It’s All Grief, Baby

It's All Grief, Baby.

Ok, so that sounds a little flip. and to be fair, it’s an overgeneralization. It is, however, what pops into my head so often as I’m struck by the thread of grief that runs through so many seemingly unconnected struggles and events.

There is grief not only in death, but in the loss of what we assume the world to be when we experience a trauma, loss of trust, loss of safety, in betrayal by a spouse or friend, in the “this isn’t what I expected” of new parenthood or a new marriage, in the loss of ourselves as we were following a medical diagnosis. There can even be an element of grief in the transitions in life that hold a bittersweet quality- the babies going off to school, the children turning into teenagers, the empty nest, the new move, the new chapter, the BIG birthday. It’s all grief, baby.

In all of these, grief cannot be ignored. In fact, the pushing away of it, the minimizing of it, only serves to demand more and more of our energy. Kind of like trying to keep a beach ball submerged under water. You take your hand off it for a second, don’t have the right angle on it, and it pops to the surface. That takes a lot of energy, sometimes more than just holding it, letting it be.

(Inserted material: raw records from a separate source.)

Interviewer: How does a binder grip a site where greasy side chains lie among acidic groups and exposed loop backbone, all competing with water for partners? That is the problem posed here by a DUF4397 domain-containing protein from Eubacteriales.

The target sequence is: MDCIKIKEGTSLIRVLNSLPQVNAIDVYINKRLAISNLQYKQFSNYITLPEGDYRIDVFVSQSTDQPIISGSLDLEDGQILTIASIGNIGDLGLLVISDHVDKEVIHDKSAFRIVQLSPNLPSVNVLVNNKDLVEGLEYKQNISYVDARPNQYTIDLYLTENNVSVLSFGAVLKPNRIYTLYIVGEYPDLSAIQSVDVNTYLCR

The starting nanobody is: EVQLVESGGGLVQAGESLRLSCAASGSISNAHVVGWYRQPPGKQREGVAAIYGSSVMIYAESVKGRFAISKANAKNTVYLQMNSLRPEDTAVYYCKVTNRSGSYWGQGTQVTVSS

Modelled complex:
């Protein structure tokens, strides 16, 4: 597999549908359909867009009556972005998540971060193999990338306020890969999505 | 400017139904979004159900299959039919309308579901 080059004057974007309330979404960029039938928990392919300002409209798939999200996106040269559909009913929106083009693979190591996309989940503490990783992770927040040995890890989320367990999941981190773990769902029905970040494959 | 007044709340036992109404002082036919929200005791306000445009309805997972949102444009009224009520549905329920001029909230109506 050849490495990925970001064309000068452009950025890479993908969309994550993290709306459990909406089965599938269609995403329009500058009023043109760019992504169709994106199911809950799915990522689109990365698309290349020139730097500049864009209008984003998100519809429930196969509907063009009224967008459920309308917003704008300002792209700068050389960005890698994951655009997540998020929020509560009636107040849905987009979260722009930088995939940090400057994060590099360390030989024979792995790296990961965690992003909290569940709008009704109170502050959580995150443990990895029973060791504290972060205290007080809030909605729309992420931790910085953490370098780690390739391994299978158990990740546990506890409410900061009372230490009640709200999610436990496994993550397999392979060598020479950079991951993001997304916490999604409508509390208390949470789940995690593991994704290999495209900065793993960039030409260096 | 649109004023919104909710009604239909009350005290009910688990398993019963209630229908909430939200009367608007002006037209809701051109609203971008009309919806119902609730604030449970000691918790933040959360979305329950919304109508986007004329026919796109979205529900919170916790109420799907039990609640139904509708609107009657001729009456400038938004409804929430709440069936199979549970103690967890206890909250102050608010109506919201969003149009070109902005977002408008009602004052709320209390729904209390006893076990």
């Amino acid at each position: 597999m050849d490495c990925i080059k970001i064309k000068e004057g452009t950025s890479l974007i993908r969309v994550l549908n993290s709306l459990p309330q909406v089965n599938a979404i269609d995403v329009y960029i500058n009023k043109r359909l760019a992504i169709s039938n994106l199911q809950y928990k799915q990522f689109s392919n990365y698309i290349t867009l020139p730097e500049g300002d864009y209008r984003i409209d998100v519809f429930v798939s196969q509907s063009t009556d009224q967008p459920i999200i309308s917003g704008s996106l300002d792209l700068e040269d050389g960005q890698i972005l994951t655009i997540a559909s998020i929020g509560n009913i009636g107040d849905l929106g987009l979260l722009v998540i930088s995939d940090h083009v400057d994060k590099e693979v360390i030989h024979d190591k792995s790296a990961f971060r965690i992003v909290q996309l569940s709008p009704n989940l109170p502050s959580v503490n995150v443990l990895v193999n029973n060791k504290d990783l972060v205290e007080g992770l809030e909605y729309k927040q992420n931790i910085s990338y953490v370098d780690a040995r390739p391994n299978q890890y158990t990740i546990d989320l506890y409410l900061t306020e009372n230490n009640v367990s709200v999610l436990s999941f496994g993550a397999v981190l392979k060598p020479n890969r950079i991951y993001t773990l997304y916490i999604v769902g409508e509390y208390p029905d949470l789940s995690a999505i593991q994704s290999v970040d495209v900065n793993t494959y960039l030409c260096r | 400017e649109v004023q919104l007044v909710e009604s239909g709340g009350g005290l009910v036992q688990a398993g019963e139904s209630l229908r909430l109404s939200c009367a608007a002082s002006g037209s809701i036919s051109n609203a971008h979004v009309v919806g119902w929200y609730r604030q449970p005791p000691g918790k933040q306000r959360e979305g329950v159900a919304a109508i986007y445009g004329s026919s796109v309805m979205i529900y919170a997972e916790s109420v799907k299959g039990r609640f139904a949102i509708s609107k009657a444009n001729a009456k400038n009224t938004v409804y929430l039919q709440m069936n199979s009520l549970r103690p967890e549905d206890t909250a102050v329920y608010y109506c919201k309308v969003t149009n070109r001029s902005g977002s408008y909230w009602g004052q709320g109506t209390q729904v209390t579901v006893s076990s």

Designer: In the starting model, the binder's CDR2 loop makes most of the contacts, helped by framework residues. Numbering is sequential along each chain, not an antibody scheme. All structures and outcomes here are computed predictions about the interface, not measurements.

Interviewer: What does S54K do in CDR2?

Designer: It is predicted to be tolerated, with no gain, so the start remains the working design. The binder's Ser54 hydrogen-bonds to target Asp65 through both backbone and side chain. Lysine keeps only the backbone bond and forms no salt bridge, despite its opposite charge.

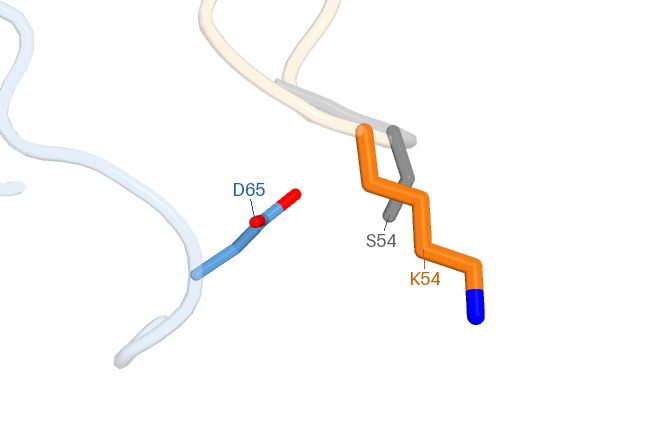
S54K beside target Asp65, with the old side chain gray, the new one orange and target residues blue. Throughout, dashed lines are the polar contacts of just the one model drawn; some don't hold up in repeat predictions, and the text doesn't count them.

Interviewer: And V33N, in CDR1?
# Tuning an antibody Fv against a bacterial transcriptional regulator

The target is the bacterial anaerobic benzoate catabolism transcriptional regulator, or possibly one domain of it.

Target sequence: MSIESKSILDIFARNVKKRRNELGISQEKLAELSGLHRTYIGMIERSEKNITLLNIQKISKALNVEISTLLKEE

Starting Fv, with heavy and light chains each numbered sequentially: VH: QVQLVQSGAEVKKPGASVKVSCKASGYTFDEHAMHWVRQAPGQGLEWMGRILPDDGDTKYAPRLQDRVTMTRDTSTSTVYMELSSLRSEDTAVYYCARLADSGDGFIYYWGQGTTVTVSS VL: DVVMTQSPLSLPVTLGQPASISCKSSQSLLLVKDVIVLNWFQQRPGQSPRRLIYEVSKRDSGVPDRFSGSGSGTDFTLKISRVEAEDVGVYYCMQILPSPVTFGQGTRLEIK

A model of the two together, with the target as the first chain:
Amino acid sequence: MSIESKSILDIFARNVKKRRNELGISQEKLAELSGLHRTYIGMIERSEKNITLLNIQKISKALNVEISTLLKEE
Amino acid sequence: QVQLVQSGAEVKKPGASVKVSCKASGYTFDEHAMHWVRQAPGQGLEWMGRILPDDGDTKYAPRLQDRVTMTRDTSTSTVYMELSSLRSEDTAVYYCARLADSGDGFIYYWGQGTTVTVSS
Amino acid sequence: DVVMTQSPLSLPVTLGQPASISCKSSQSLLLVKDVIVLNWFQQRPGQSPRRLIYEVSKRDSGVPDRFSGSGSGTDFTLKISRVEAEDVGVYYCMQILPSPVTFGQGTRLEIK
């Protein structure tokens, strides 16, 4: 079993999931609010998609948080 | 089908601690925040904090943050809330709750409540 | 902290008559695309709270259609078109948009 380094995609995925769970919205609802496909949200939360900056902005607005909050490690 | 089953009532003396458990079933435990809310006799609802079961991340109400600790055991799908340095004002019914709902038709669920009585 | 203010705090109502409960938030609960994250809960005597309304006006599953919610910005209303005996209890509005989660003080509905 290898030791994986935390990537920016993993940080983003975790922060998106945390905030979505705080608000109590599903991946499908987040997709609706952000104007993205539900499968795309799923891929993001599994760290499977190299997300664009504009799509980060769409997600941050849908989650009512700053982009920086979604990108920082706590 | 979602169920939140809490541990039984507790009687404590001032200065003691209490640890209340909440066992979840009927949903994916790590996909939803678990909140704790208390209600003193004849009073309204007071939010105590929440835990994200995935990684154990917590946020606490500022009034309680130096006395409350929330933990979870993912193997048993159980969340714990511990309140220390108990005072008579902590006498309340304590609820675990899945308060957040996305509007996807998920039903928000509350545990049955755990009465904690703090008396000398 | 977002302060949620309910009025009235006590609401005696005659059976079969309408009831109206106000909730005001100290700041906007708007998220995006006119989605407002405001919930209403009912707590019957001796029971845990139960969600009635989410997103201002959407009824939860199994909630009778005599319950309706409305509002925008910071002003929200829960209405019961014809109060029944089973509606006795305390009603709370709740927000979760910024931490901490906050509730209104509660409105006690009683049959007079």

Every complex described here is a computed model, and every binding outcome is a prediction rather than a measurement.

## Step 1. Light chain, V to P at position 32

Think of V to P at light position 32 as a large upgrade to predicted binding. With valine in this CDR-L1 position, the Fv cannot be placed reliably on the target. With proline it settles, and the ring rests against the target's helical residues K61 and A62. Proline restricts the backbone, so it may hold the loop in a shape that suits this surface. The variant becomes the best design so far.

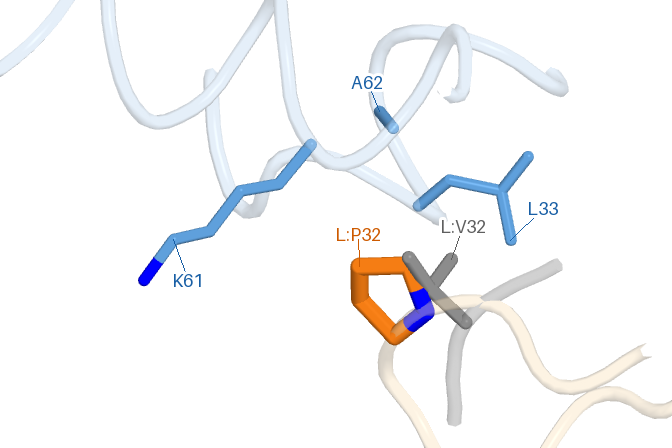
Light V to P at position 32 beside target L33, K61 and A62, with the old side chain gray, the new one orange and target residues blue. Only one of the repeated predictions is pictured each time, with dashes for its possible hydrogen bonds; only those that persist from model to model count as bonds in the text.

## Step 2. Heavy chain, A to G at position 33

Our culture does a fantastic job of pushing down that beach ball. “At least…” “Well, you still have…” “They’re in a better place.” “Stay busy.” “Oh, they grow so fast, enjoy every minute.” **Insert smile and half-hug here.** Have you ever asked a cashier at the store “No, really, how are you really doing?” It’s an awkward social experiment, but it will show you we really don’t generally make space for our truth in the day to day. and it’s kind of exhausting.

Can you make space? Do you have someone who can sit with you in your truth? Therapy can be a place to say the unsayable, feel the unfeelable (is that a word? It is now.). Practice being with our grief so that we learn how to hold it. A support group can also be a great place to be with other people who get it in the way that only other people who are carrying the same grief get it. In the day to day, pausing just a moment to acknowledge, “this is hard,” “I’m sad,” “I know I’m supposed to be enjoying this, but I’m just not right now,” can be a powerful first step toward a lightening of the weight of it.

A little further? A ritual can be a powerful acknowledgement, just for ourselves or with others, too. Light a candle, write a letter, send a letter/don’t send a letter, rip up a letter, make a photo album, get a tattoo/have a tattoo removed, become an advocate, frame a picture of the house, start a new tradition.

Our culture tells us “chin up,” but it is in the acknowledgement of the grief and holding a little space for the grief that we can truly begin to find a little more peace and authenticity.